Rowan Williams, in his January 29th concluding remarks to the gathering "Building an Ethical Economy" at Trinity Wall Street in New York City, took up the question of trust in a way I find remarkably resonant with Merton, since both men use trust as the horizon of hopefulness to frame an otherwise unclear and perhaps motivationally paralyzing set of experiences (Williams's remarks on trust start in at about 26mins).  Trust, says Williams, is "not only about mutual belief"; rather, at a "slightly deeper level, it's about having some confidence that you are not completely indifferent to my interests.  I trust you to tell me the truth because I believe you have a sufficient concern for my interests not to be misleading me....Trust is a belief that the Other shares something of my interest."  This means that the "charge and challenge" is to ask, "Whose interests do I recognize?"  In the Archbishop's estimation, faith can play a larger part in society and culture by helping individuals "to imagine more deeply and broadly the interests of the Other."  A deficit of trust goes hand in hand with a deficit in relationships.  The "most basic of questions," then, is, "Why should I be trusted, and how do I set my life on a course that makes it trustworthy?"  For Williams, the answer to that question of the form of our relating is necessarily bound up with the theological question of "why we trust God." Admittedly "boiling down" a great deal of theological reflection, Williams concludes:
Christian theology, at its best, has always said we can trust God because God has made us when God didn't need to.  God has created what is other to the Divine Life so that it may be loved.  Because nothing we can do can make God happier, safer, richer, or anything of that kind.  God, as Clement of Alexandria said many centuries ago, is distinctive in that God loves what he has no natural communion with.  Because God is God.  And the miracle is that God has created a world to be in communion with the Divine love.  God, in short, recognizes our interest by the sheer fact of creating us.  We know that God is not in the business of creation and redemption because of God's interest, but because of ours.  And so, because of that selfless outpouring at the root of our very being, we trust God.  And the challenge for any believer in a God of that kind is whether we can, in some small measure, so reflect that selfless outpouring that we may be trustworthy and trust, in turn, neighbor and stranger.

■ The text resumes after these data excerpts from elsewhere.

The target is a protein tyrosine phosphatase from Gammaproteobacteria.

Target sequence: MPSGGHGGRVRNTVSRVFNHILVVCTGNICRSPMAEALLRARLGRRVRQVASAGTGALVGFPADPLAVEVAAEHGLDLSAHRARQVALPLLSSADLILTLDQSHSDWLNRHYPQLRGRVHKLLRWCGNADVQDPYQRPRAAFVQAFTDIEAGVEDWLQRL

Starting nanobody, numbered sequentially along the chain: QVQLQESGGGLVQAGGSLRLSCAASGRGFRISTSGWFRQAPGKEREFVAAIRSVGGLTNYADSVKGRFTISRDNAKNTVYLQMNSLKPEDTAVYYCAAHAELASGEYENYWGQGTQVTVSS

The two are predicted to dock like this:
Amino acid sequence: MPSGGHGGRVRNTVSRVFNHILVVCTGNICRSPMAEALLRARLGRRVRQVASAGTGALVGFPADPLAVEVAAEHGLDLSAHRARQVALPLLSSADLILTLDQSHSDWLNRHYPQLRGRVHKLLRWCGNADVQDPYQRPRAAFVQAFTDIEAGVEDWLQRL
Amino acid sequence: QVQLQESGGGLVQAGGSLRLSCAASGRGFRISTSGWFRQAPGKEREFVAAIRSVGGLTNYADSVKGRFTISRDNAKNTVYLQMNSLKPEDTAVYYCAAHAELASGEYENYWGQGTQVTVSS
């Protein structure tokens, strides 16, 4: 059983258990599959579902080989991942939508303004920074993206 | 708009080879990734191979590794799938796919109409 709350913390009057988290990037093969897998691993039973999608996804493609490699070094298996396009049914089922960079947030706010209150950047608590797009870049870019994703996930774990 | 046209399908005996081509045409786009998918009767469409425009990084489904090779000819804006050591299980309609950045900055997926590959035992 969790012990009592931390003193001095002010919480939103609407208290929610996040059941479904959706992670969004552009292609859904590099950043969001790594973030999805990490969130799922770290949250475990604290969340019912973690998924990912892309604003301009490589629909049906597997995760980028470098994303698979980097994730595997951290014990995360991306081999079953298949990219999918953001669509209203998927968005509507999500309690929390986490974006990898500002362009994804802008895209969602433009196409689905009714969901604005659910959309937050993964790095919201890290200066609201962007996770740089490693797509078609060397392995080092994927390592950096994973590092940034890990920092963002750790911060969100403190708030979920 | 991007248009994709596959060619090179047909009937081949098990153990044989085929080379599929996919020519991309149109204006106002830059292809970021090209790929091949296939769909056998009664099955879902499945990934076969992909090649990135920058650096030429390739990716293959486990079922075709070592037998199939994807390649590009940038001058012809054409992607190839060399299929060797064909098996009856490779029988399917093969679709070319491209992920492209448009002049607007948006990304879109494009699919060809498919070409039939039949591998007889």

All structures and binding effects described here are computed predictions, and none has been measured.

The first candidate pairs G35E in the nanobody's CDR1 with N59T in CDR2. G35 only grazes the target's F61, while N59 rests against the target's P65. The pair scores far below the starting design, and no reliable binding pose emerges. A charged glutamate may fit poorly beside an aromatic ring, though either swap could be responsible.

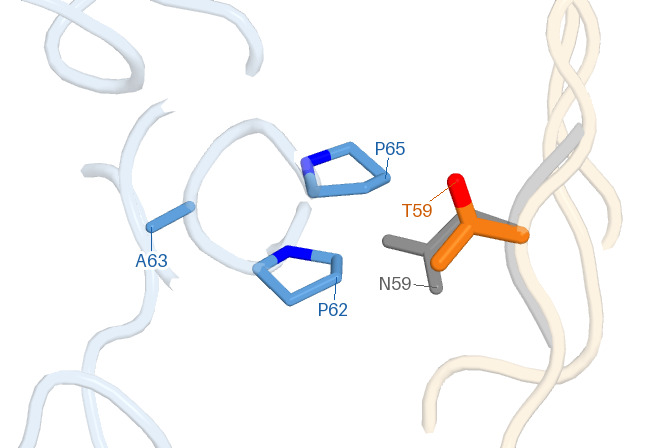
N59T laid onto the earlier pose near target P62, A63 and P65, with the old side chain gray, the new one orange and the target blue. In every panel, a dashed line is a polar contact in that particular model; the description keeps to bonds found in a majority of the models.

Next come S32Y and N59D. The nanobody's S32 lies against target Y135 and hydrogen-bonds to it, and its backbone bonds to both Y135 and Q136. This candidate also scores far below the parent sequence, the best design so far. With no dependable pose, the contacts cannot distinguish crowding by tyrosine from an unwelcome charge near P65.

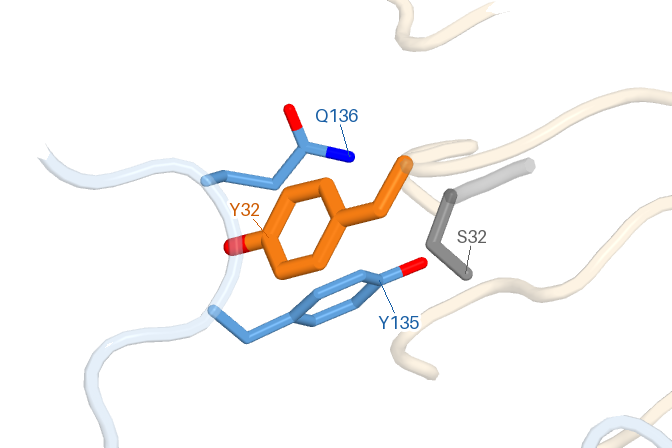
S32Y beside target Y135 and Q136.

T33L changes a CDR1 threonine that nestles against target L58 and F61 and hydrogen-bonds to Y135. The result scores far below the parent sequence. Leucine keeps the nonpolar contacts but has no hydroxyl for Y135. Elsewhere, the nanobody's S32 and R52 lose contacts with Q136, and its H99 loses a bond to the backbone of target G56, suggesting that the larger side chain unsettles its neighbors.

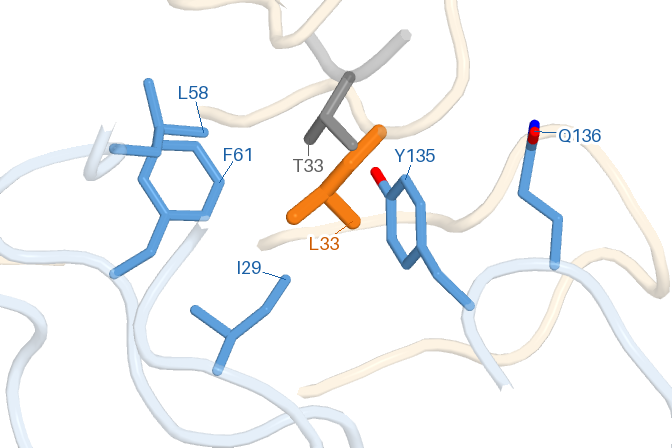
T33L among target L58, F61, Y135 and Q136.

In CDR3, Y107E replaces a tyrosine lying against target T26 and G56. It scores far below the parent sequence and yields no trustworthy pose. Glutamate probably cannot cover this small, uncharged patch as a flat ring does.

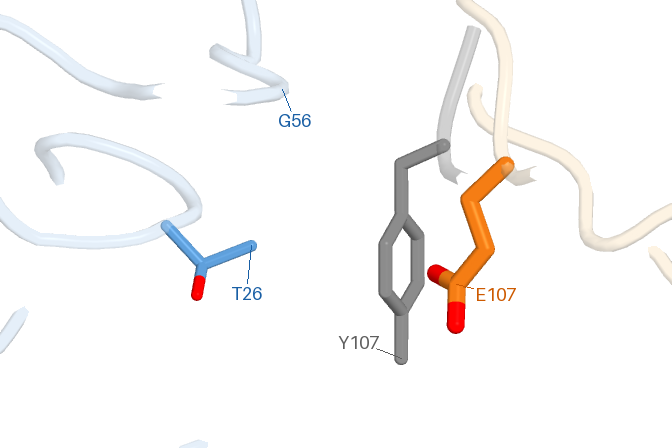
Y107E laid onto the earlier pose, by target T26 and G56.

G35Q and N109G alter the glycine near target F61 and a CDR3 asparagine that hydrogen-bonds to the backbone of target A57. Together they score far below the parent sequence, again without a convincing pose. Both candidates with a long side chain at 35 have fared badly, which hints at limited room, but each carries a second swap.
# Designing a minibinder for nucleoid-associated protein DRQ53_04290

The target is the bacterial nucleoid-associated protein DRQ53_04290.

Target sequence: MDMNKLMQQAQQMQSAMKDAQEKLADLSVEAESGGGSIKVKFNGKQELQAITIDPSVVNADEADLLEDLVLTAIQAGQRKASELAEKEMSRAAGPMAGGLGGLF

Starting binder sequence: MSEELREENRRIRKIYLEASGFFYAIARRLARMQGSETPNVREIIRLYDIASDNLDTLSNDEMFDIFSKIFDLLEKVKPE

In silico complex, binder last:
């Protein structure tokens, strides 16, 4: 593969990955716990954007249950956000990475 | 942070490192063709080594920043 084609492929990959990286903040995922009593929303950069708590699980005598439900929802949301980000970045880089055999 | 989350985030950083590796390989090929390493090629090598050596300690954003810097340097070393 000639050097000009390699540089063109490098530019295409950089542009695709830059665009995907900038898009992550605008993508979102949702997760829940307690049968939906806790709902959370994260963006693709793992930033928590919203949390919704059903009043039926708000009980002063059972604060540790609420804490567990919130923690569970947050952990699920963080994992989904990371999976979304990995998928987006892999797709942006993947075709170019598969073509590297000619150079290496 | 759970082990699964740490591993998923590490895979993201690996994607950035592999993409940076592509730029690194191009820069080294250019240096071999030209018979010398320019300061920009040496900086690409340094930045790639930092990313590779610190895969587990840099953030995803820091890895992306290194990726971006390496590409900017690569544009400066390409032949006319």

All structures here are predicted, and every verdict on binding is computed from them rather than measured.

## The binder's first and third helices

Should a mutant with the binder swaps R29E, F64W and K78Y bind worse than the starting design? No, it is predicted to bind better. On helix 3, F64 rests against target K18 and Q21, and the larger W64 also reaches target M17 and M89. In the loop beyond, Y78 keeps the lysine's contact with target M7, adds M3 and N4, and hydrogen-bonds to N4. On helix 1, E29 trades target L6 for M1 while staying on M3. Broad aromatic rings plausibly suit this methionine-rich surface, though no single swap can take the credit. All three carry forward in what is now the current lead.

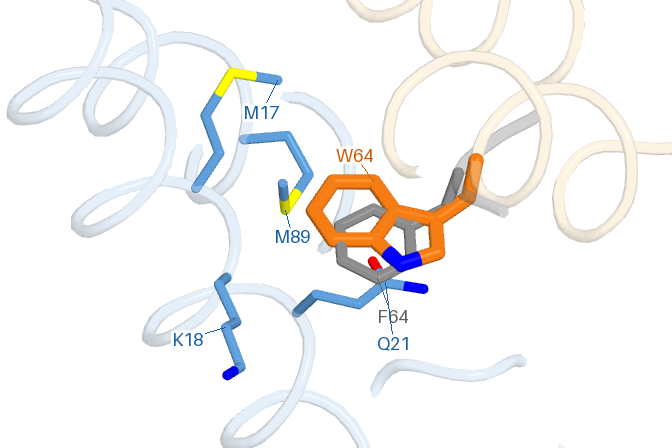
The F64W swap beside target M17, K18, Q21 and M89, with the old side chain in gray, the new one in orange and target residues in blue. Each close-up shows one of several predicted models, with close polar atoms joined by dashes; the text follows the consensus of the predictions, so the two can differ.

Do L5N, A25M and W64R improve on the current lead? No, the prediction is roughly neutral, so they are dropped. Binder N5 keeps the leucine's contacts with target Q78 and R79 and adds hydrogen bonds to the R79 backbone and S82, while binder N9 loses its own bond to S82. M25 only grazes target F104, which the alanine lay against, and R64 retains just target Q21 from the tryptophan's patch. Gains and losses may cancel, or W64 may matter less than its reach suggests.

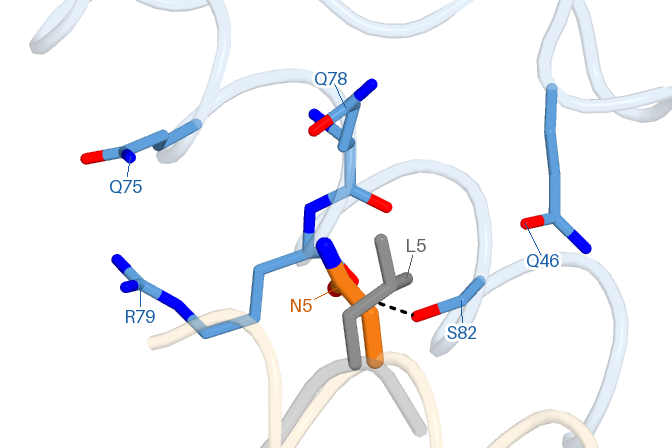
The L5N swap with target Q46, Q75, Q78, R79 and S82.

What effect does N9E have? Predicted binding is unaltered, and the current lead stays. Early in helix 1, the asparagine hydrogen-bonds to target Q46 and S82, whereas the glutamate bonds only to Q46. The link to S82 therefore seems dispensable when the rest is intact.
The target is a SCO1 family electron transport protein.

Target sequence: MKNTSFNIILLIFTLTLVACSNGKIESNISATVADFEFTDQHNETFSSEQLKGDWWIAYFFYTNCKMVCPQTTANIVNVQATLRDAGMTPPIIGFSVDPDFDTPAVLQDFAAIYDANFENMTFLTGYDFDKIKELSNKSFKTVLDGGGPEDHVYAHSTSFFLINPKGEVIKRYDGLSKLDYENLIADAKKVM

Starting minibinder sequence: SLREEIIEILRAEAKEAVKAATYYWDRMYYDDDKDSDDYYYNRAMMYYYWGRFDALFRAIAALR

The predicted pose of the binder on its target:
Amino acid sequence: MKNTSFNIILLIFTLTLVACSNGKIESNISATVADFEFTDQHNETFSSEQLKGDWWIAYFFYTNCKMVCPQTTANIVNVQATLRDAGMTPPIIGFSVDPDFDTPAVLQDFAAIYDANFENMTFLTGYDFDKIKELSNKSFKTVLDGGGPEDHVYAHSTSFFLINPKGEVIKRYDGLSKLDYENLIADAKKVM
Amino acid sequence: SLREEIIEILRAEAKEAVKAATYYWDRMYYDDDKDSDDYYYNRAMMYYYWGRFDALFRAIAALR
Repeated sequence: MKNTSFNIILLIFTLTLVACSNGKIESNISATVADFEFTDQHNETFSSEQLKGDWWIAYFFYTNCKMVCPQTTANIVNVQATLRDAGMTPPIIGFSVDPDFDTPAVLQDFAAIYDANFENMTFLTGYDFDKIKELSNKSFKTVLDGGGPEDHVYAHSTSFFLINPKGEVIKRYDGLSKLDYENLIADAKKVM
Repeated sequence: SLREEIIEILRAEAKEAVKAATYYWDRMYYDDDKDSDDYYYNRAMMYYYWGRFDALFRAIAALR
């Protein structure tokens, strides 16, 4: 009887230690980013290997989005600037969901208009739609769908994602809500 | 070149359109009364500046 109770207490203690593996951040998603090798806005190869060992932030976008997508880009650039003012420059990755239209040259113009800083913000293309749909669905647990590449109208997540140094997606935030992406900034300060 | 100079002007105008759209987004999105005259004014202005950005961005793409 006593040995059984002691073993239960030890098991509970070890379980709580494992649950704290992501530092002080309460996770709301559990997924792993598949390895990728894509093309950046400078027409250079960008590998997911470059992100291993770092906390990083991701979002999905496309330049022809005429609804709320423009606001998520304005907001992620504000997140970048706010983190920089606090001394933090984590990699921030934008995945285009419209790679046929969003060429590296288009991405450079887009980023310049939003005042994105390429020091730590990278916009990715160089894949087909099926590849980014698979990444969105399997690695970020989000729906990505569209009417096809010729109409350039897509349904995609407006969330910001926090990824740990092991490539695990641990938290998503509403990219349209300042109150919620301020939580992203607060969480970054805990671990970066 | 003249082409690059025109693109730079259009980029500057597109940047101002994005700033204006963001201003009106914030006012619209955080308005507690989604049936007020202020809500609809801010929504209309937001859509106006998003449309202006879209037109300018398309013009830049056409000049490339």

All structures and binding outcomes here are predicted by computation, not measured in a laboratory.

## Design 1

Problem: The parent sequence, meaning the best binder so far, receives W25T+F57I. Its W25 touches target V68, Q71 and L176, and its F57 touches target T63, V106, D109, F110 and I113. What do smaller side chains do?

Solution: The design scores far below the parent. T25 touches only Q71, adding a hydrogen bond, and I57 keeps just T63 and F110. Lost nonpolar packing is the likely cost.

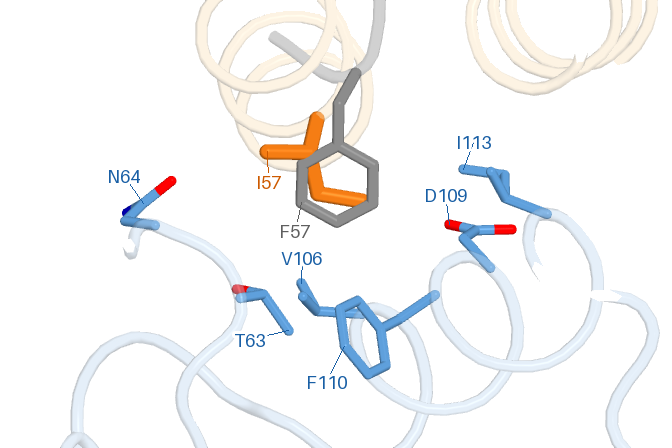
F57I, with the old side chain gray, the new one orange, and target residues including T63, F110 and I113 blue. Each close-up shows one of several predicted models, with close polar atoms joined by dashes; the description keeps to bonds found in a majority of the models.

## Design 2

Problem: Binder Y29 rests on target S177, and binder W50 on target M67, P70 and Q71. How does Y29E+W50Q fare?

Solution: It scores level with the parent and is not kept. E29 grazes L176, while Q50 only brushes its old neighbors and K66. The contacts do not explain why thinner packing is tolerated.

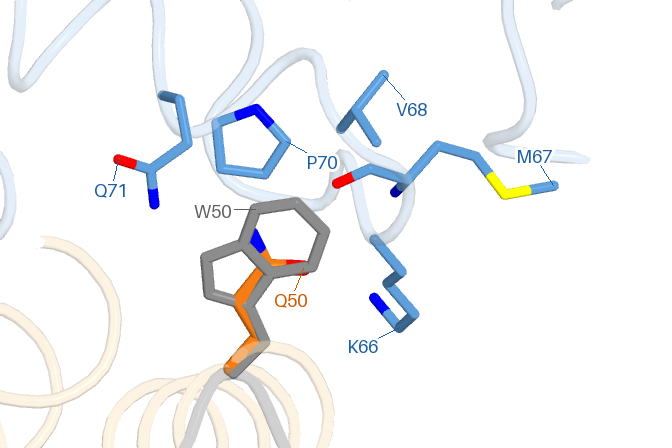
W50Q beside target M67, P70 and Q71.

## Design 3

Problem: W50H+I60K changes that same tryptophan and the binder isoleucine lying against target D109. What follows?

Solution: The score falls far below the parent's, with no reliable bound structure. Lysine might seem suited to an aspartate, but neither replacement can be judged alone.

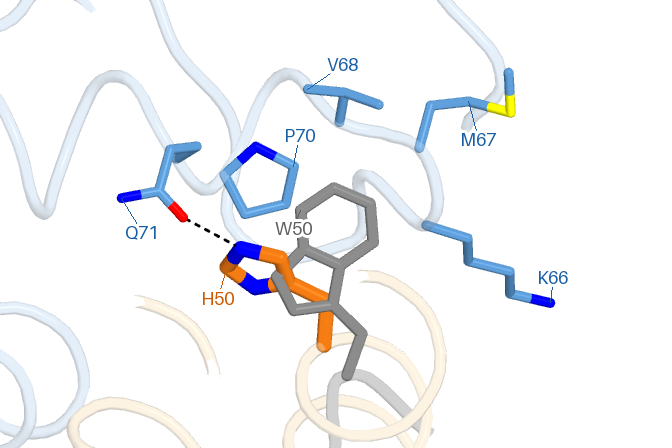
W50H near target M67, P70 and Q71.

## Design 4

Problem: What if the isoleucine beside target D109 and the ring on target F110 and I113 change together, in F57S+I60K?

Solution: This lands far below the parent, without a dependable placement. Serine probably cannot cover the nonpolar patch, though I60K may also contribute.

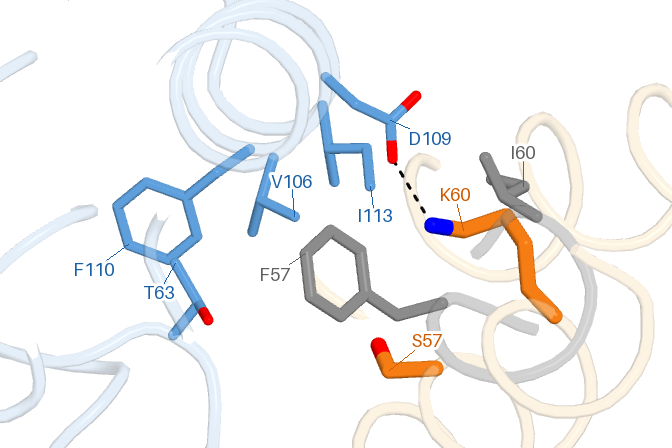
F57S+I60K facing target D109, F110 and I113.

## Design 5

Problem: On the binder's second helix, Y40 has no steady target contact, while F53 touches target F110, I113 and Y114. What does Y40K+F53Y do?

Clearly, Williams is sketching a theology of God as impassible and a doctrine of creation ex nihilo -- positions that have both, and I think rightly, been challenged across a range of theological positions, most especially in Catherine Keller's The Face of the Deep and John Caputo's Weakness of God.  But setting such metaphysical matters aside, what Merton and Williams share, I suggest, is a profound recognition of how peripatetic modern life can be, which they wed to an image of the Divine as that in which one might place one's full trust when all else seems precarious and overwhelming.  The God in whom this trust is placed is said to be a God on whom the believer can lean.  Against the despair prompted by the falling away of worldly security, Merton and Williams offer the outpouring of sheer gift.  Belief, far from being mere propositional content, thus becomes a modality of action: to believe is to abide in the Other.  Our trustworthiness is thus a product of our having already trusted another.  Or, as Merton elsewhere writes in Thoughts in Solitude: "Your life is shaped by the ends you live for. You are made in the image of what you desire" (p. 49).